Nessuno. Un uomo come tanti, una vita come tanti, ricca di noia e povera di tutto il resto, sconveniente anche dove dovrebbe essere più significativa: nell'amore, qui trattato con rude cinismo, realismo bieco e tagliente, nato fra i banchi di scuola e finito [o meglio, mai finito per non far crollare il mondo] con un tradimento avvolto dal silenzio. Una vita come tanti, e perfino una morte come tante: insulsa, banale, insignificante, fulminea. Una vita di segrete ambizioni [vedere il proprio nome ovunque] spezzate - se mai si fossero dovute realmente concretizzare - dalla morte e anche durante la morte [non avrà neanche il nome sulla lapide..]. Eppure è spesso misconosciuto e profondamente ignoto il carico di Vita che porta con sé la vita, anche la vita più silenziosa, ovattata e felpata, come la neve. Un carico di Vita che sfida apertamente il decesso, fisico e interiore, foriero di stasi, equilibrio, rigore, gelo. È il caso del nostro protagonista, che decide di ripartire da un altro Nessuno come lui per rivivere con tutte le sue forze, innanzitutto e prima di tutto sciogliendo l'unico nodo strettamente attorcigliato e ardente della sua ex-vita, dove tutto era invece statico e monocorde fino alla morte: quel segreto, quel tradimento, i cocci di un patto che può fermare il cuore - in tutti i sensi. E la vendetta, morta in una vita morta, rivive in una morte viva; e rivive nelle truci azioni di un morto vivente [mai ossimoro fu più appropriato] che in quell' universo [nel centinaio di pagine di un albo che si chiama Dylan Dog, punto importante su cui ritornare] non può che essere oggetto di interesse da parte dell' indagatore dell'incubo stesso. Indagatore dell'incubo che è occasionalmente e malvolentieri ospite di una fantasia altrui, di un universo alternativo in cui suona il clarinetto e beve, in cui le barzellette di Groucho fanno ridere e dove Xabaras si trova dalla sua parte, e anzi si sacrifica per spiegare e poi mostrare a Dylan che Nessuno va fermato, anche a costo di far collassare l'equilibrio incerto e onirico di quella particolare dimensione. Indagatore dell'incubo che viene ripetutamente scelto come portatore di fine, come gran mietitore di una non-vita che era finita-iniziata alla sua insegna - sulle pagine di un quotidiano.

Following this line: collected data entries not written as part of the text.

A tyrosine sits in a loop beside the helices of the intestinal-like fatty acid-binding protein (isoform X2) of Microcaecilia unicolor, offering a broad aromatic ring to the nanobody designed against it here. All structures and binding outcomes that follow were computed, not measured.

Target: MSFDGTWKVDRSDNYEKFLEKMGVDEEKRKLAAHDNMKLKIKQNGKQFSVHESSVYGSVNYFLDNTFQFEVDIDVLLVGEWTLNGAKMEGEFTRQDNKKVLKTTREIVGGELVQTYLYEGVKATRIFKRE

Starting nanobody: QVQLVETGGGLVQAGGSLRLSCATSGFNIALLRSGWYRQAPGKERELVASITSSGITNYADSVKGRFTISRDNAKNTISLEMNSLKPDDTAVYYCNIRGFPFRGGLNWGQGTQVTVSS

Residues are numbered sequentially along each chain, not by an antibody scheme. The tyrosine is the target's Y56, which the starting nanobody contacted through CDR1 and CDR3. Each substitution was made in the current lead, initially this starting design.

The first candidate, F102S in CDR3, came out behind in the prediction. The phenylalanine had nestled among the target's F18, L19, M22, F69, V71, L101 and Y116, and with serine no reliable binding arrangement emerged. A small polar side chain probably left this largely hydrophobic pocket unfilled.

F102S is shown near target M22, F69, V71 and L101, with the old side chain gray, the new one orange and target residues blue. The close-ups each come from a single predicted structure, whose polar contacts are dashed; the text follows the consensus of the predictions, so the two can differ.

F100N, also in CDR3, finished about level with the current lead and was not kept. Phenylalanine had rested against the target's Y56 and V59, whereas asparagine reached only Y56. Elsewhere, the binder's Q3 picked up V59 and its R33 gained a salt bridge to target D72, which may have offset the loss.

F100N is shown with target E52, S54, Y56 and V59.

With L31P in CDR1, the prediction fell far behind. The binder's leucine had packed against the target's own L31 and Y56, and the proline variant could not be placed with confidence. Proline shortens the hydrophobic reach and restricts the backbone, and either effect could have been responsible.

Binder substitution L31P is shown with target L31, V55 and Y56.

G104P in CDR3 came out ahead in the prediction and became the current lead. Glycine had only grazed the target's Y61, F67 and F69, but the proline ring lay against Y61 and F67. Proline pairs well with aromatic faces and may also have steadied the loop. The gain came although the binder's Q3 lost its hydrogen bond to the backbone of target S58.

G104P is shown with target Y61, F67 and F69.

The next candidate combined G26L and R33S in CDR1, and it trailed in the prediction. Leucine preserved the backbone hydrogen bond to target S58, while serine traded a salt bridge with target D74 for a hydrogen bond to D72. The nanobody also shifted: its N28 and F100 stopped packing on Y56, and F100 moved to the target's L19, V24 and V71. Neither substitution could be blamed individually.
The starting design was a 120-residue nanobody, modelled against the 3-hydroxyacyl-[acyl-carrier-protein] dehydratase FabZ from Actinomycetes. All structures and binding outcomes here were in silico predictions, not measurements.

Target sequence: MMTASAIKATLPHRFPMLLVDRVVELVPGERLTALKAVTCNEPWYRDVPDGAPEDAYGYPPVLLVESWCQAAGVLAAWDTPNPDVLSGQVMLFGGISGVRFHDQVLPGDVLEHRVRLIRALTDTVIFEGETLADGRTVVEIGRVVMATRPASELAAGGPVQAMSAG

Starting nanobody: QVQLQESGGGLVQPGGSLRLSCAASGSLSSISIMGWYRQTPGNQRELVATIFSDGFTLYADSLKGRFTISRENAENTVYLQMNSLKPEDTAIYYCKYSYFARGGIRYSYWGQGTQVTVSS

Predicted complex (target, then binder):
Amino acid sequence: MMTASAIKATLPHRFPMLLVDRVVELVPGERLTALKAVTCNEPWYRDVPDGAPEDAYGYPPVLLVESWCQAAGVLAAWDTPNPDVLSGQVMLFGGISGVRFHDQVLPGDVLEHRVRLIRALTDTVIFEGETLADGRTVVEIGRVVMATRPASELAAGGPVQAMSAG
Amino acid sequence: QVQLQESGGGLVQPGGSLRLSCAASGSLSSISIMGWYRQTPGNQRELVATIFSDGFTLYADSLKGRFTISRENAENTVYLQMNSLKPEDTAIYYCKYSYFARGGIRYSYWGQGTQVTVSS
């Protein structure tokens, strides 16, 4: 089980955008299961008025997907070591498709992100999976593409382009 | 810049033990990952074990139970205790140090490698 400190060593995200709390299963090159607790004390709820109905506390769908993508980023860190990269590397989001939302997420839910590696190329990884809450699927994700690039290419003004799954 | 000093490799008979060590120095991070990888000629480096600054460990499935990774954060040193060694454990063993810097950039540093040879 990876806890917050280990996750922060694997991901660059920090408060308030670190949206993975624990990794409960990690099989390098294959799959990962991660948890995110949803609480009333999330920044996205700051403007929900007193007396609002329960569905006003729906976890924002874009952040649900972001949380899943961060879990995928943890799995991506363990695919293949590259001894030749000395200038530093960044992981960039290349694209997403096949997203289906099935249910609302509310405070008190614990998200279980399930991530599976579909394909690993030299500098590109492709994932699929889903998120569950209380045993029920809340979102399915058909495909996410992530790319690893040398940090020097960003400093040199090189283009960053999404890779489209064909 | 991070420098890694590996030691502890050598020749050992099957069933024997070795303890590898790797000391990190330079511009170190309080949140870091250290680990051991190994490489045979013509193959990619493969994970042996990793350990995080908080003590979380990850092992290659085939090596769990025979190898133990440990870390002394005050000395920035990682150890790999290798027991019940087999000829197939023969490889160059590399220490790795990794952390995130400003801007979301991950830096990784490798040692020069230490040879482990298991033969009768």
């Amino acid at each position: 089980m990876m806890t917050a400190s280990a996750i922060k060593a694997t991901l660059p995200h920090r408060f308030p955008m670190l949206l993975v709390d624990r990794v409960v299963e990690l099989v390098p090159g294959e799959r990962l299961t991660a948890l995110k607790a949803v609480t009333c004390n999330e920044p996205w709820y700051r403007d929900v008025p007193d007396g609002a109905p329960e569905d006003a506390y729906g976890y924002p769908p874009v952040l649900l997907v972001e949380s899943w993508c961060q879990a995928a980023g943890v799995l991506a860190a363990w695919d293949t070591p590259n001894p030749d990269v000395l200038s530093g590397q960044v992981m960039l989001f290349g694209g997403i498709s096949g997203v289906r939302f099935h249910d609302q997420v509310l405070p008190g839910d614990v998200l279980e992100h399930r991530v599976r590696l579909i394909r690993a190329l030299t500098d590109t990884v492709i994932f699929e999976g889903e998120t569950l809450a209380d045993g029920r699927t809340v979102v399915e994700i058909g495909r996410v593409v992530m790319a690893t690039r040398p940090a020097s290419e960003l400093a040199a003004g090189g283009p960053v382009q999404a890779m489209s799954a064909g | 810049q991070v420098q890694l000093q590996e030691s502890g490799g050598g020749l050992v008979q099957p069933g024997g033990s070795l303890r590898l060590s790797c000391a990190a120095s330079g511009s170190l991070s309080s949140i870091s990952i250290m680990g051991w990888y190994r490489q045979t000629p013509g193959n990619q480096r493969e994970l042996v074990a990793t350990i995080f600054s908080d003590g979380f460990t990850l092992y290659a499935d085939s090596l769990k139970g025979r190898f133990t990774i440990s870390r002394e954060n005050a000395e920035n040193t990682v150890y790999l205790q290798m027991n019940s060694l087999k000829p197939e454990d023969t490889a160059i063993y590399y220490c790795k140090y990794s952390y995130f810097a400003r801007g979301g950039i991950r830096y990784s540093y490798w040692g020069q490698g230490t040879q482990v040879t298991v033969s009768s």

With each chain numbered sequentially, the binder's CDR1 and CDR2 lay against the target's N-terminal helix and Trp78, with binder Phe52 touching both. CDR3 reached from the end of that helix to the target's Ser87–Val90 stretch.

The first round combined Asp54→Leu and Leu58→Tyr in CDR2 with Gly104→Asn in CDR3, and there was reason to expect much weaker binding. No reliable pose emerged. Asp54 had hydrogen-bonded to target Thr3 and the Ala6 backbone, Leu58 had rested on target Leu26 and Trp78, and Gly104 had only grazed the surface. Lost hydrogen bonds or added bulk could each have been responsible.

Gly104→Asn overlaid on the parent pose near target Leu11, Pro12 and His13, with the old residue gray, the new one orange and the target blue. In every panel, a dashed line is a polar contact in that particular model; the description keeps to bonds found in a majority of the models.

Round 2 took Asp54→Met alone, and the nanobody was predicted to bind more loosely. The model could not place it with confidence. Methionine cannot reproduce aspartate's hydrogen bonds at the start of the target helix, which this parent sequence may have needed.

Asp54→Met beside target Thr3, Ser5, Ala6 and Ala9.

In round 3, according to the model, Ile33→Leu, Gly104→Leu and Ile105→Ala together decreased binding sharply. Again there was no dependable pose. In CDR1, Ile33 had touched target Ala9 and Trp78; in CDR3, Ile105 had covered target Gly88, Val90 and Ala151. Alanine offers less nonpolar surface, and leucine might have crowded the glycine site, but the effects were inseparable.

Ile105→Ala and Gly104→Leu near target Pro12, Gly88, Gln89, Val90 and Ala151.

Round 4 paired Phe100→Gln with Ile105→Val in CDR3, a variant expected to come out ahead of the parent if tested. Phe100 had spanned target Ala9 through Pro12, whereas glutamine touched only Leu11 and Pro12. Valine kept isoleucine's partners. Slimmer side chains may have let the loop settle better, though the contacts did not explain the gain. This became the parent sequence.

Ma prima di leggere e interpretare tutto ciò, all'apertura dell'albo, è possibile leggere: Ideazione, soggetto e sceneggiatura: Tiziano Sclavi.
Tiziano Sclavi. E allora ci si rende conto che al di là e al di sotto delle maglie di una sceneggiatura mai così angosciante, mai così poliedrica, mai così contorta e contorcente, al di là della Storia di Nessuno, c'è la Storia di Qualcuno. Perché questa è una autobiografia intellettuale in piena regola, dove Nessuno e Qualcuno coincidono nella figura del cantastorie, del creatore di universi paralleli, del consapevole manipolatore delle proprie creazioni - oniriche e/o cartacee -, il quale sa e mostra che vuole e può giocare maliziosamente con le strutture stesse, con le fibre che sorreggono il suo parto [Andrò a scuola... Prenderò la laurea...]. Il tutto solo ed esclusivamente tramite la fantasia, il sogno, l'immaginazione, impalcature le cui produzioni sopravvivono alla decomposizione corporea e ritornano in vita periodicamente, come nella storia stessa ogni apparente finale precede una resurrezione, in un vortice di autocitazioni e rimandi che tramite la figura di Xabaras aprono uno squarcio passato e futuro sulla vita dell'indagatore.
Una Storia di Nessuno dunque, ma anche lo sguardo retrospettivo e compiaciuto di un Qualcuno che, tramite i suoi incubi futuri, ha trasformato in sogni le noie, i vuoti, i sospiri, le costrizioni, le vite morenti e le morti viventi di generazioni intere di lettori.